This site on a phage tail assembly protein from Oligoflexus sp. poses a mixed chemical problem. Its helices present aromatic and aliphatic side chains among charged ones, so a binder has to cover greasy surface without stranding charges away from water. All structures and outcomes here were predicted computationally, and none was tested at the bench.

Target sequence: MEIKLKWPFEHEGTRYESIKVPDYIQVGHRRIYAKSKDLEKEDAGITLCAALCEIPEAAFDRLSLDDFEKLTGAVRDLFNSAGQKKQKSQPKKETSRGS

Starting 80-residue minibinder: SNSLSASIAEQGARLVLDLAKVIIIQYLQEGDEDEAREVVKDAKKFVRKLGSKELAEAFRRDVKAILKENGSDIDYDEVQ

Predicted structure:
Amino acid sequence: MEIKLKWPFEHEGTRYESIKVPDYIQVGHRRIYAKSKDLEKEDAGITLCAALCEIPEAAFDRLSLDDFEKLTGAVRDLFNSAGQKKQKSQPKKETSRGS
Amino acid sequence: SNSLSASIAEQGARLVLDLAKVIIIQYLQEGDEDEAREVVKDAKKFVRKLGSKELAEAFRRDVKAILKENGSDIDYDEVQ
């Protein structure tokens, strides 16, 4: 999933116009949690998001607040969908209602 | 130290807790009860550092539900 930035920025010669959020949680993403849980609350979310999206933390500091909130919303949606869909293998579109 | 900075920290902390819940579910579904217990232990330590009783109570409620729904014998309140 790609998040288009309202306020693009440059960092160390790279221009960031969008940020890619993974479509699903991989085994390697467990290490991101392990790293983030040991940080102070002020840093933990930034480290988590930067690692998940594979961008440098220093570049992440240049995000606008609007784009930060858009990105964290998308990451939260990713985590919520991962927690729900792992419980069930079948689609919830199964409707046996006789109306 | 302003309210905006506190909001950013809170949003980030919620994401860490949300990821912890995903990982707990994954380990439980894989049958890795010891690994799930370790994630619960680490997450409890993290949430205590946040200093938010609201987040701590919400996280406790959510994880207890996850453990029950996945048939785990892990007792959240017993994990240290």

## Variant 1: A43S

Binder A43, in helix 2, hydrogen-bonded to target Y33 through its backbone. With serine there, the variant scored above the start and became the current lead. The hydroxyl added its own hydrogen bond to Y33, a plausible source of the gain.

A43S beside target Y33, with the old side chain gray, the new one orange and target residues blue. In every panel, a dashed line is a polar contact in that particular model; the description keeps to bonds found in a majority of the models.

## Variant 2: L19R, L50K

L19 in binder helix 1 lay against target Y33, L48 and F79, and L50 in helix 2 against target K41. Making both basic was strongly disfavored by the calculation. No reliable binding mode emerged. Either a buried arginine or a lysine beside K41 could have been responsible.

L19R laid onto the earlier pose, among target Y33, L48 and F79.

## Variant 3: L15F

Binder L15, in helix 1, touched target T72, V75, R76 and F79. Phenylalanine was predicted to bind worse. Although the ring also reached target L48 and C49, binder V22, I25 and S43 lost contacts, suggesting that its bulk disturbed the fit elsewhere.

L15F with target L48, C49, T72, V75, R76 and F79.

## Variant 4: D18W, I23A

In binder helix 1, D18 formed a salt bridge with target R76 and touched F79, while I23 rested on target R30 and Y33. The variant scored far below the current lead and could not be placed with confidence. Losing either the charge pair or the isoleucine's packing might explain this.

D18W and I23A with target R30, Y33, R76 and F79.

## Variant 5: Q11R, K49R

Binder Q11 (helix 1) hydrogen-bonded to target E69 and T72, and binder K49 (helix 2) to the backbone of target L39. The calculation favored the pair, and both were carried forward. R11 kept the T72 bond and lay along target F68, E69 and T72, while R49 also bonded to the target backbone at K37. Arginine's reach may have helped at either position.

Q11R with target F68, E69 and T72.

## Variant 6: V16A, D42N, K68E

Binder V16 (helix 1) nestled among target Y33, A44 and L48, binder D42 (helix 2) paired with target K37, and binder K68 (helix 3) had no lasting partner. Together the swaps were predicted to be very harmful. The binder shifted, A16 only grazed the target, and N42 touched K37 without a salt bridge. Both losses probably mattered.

──────

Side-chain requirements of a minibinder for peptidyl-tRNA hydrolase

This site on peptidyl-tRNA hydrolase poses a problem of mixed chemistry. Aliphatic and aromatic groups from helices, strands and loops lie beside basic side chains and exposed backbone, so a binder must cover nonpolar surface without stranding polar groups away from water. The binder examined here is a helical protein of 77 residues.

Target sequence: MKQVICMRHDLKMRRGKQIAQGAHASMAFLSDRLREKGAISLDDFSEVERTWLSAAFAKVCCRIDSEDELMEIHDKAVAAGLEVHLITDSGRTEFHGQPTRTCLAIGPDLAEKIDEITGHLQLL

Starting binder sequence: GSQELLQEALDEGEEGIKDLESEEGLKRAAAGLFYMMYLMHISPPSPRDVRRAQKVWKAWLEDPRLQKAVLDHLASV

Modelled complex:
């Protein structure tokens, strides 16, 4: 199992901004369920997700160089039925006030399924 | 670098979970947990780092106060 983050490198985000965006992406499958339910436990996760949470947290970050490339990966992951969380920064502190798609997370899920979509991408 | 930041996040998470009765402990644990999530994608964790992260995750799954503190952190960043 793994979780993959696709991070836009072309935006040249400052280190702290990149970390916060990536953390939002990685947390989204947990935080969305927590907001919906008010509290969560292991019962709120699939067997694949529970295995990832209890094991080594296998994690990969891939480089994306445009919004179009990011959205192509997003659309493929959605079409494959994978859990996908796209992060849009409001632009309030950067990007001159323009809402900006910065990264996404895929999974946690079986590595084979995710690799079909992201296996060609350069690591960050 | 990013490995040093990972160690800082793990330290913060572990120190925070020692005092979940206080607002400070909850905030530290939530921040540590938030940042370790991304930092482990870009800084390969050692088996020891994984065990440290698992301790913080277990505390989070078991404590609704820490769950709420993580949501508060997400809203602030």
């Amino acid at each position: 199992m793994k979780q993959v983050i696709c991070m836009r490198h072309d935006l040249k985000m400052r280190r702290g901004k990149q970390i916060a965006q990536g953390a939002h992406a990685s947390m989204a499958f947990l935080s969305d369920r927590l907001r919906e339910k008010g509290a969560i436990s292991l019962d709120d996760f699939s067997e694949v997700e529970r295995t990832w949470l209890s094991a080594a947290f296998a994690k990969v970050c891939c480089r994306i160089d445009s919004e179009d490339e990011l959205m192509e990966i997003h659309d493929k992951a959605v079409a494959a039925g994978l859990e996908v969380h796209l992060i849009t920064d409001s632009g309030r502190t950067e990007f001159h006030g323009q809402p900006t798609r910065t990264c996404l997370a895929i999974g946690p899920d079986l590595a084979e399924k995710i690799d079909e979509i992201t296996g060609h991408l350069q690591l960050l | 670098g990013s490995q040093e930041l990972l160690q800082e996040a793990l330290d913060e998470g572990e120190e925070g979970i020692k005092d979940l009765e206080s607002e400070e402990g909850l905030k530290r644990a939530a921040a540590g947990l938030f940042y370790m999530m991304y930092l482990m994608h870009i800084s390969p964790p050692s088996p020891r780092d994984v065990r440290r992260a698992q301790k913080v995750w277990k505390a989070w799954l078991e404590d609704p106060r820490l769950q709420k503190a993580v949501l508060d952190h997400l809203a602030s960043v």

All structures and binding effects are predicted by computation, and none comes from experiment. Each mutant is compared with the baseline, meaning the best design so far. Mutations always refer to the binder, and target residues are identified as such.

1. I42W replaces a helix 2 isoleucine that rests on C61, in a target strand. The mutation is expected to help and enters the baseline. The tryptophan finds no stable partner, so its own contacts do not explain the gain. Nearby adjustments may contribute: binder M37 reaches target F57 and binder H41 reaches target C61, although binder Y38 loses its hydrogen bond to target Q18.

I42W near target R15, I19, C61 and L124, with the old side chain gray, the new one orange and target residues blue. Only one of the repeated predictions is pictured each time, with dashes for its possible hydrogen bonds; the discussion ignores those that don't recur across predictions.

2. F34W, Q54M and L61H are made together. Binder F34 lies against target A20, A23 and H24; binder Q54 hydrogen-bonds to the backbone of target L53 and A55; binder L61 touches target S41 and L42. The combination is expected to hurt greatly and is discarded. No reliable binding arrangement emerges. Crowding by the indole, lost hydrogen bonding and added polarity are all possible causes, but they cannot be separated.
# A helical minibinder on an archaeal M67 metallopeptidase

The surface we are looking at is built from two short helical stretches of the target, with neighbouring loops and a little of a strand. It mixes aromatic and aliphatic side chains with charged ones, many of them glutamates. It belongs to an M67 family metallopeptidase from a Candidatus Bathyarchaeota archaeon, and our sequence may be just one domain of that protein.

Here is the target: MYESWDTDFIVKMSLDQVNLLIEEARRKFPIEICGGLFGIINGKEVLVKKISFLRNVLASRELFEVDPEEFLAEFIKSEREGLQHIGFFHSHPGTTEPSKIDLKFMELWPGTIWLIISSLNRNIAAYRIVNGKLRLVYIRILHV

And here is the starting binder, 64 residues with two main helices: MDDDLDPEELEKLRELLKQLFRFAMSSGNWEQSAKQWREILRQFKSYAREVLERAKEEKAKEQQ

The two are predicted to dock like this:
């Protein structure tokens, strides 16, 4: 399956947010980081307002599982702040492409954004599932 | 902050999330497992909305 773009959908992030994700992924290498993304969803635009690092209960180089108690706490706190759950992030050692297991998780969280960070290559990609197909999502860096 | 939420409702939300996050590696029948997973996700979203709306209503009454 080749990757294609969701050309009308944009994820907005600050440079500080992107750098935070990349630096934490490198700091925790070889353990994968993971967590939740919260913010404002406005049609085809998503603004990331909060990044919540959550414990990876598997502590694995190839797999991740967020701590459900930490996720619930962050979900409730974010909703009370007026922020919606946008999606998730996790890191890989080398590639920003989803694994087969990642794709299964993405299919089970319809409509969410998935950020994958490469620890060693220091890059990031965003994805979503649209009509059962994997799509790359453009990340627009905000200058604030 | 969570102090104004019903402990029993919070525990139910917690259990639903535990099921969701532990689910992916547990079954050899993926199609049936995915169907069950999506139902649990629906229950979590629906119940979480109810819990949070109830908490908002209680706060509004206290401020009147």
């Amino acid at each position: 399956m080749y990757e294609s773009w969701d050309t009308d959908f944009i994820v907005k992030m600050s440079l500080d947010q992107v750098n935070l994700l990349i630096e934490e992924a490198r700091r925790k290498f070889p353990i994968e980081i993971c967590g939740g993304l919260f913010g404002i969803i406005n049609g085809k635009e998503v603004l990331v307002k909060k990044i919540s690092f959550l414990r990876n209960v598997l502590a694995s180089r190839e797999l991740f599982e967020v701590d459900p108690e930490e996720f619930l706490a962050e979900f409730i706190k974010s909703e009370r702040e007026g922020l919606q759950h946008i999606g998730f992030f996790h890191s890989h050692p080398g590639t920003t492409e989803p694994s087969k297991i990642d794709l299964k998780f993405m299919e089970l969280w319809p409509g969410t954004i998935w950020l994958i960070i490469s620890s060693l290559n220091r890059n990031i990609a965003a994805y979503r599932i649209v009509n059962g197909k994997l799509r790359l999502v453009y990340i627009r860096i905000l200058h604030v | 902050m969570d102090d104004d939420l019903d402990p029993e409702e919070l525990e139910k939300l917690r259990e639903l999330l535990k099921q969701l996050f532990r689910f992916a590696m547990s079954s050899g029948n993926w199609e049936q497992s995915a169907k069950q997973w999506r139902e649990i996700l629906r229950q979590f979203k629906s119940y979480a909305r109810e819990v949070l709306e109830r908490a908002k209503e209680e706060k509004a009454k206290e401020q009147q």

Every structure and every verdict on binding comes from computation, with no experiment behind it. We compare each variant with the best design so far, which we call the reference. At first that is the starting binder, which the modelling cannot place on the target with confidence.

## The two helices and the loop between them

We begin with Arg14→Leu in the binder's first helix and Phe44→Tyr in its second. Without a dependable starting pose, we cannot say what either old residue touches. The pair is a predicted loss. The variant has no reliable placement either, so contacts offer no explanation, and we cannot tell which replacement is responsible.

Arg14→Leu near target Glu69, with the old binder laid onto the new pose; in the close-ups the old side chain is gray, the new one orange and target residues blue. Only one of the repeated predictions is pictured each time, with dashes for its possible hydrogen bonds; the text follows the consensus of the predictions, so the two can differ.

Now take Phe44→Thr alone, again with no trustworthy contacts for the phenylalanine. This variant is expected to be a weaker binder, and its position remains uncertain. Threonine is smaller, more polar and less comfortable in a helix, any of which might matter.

──────

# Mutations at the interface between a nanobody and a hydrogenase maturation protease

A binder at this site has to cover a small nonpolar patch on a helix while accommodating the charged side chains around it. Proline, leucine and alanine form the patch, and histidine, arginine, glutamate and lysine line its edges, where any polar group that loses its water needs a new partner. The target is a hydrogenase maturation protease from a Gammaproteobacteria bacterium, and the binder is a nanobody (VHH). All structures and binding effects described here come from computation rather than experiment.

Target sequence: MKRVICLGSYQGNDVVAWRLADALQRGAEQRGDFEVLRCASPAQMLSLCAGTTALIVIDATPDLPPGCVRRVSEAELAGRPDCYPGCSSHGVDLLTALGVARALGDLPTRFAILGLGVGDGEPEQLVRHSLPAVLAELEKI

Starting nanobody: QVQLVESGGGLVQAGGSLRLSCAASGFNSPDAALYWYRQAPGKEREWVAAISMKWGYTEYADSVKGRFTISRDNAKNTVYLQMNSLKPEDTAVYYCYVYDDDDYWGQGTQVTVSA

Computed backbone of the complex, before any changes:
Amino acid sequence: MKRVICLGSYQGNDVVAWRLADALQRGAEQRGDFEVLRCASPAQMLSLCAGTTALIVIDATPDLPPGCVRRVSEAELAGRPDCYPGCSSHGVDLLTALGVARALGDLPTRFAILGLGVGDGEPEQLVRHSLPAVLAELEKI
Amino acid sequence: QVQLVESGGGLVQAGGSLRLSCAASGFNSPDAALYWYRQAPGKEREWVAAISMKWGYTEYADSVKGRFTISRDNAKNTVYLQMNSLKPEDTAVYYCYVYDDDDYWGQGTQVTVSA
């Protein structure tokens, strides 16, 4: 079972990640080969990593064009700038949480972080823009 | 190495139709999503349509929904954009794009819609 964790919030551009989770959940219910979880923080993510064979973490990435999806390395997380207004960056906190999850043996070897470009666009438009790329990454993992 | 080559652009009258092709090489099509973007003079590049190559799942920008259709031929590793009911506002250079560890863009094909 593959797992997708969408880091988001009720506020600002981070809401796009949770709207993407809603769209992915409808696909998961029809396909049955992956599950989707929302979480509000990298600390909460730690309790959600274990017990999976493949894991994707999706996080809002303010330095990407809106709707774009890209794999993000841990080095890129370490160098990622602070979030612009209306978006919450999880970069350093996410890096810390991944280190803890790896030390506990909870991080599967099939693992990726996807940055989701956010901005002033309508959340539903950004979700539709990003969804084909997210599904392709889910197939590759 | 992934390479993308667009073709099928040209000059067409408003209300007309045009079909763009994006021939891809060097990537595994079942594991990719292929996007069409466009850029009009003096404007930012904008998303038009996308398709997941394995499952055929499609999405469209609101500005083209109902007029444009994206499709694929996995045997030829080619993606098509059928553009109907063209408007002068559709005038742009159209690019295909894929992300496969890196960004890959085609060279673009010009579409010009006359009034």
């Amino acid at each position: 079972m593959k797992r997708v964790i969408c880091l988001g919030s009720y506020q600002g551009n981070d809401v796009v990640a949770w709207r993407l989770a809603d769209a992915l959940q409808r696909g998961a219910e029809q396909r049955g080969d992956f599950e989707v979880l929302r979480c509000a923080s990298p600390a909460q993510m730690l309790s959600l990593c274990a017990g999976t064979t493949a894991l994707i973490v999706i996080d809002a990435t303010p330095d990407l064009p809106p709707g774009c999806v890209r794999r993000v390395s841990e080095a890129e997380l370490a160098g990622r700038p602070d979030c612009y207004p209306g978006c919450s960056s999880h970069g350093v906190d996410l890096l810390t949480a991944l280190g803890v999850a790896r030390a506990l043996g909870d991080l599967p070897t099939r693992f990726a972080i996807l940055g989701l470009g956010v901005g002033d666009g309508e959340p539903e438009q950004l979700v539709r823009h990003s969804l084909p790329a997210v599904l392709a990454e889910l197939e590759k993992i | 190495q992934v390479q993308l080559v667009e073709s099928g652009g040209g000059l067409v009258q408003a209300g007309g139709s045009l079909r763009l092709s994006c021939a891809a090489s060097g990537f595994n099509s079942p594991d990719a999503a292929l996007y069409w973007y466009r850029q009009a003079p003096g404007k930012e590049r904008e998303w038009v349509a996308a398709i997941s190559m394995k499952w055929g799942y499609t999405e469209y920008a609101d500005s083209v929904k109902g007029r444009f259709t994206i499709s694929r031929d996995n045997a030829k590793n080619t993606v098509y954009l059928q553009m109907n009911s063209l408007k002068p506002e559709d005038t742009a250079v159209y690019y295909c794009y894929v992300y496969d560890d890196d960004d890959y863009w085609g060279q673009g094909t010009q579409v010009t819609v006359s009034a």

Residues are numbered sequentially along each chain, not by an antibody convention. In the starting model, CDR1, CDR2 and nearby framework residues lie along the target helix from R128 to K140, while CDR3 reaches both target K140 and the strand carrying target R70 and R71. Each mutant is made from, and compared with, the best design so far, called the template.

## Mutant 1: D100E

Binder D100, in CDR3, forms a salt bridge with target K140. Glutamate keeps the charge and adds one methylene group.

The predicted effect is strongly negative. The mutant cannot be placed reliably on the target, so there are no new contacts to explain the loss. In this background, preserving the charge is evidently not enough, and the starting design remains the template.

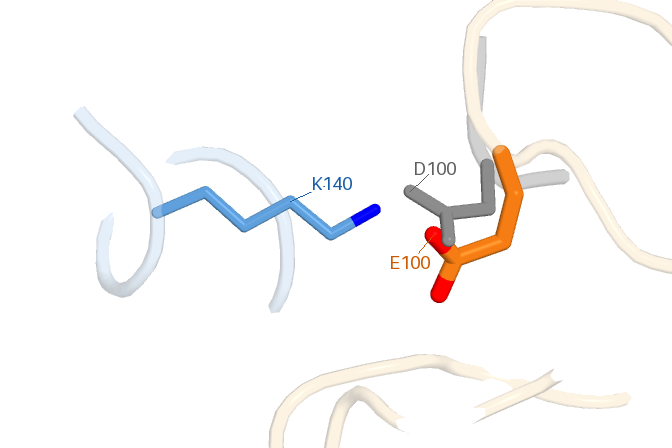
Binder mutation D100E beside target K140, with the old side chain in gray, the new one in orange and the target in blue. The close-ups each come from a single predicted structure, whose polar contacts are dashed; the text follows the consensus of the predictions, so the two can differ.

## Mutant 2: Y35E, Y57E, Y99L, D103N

──────

• [About this task] Beginning at the line above with "Every structure and" and finishing at the line with "Now take Phe44→Thr", return each line exactly and return nothing else.

• [Reply]
Every structure and every verdict on binding comes from computation, with no experiment behind it. We compare each variant with the best design so far, which we call the reference. At first that is the starting binder, which the modelling cannot place on the target with confidence.

## The two helices and the loop between them

We begin with Arg14→Leu in the binder's first helix and Phe44→Tyr in its second. Without a dependable starting pose, we cannot say what either old residue touches. The pair is a predicted loss. The variant has no reliable placement either, so contacts offer no explanation, and we cannot tell which replacement is responsible.

Arg14→Leu near target Glu69, with the old binder laid onto the new pose; in the close-ups the old side chain is gray, the new one orange and target residues blue. Only one of the repeated predictions is pictured each time, with dashes for its possible hydrogen bonds; the text follows the consensus of the predictions, so the two can differ.

Now take Phe44→Thr alone, again with no trustworthy contacts for the phenylalanine. This variant is expected to be a weaker binder, and its position remains uncertain. Threonine is smaller, more polar and less comfortable in a helix, any of which might matter.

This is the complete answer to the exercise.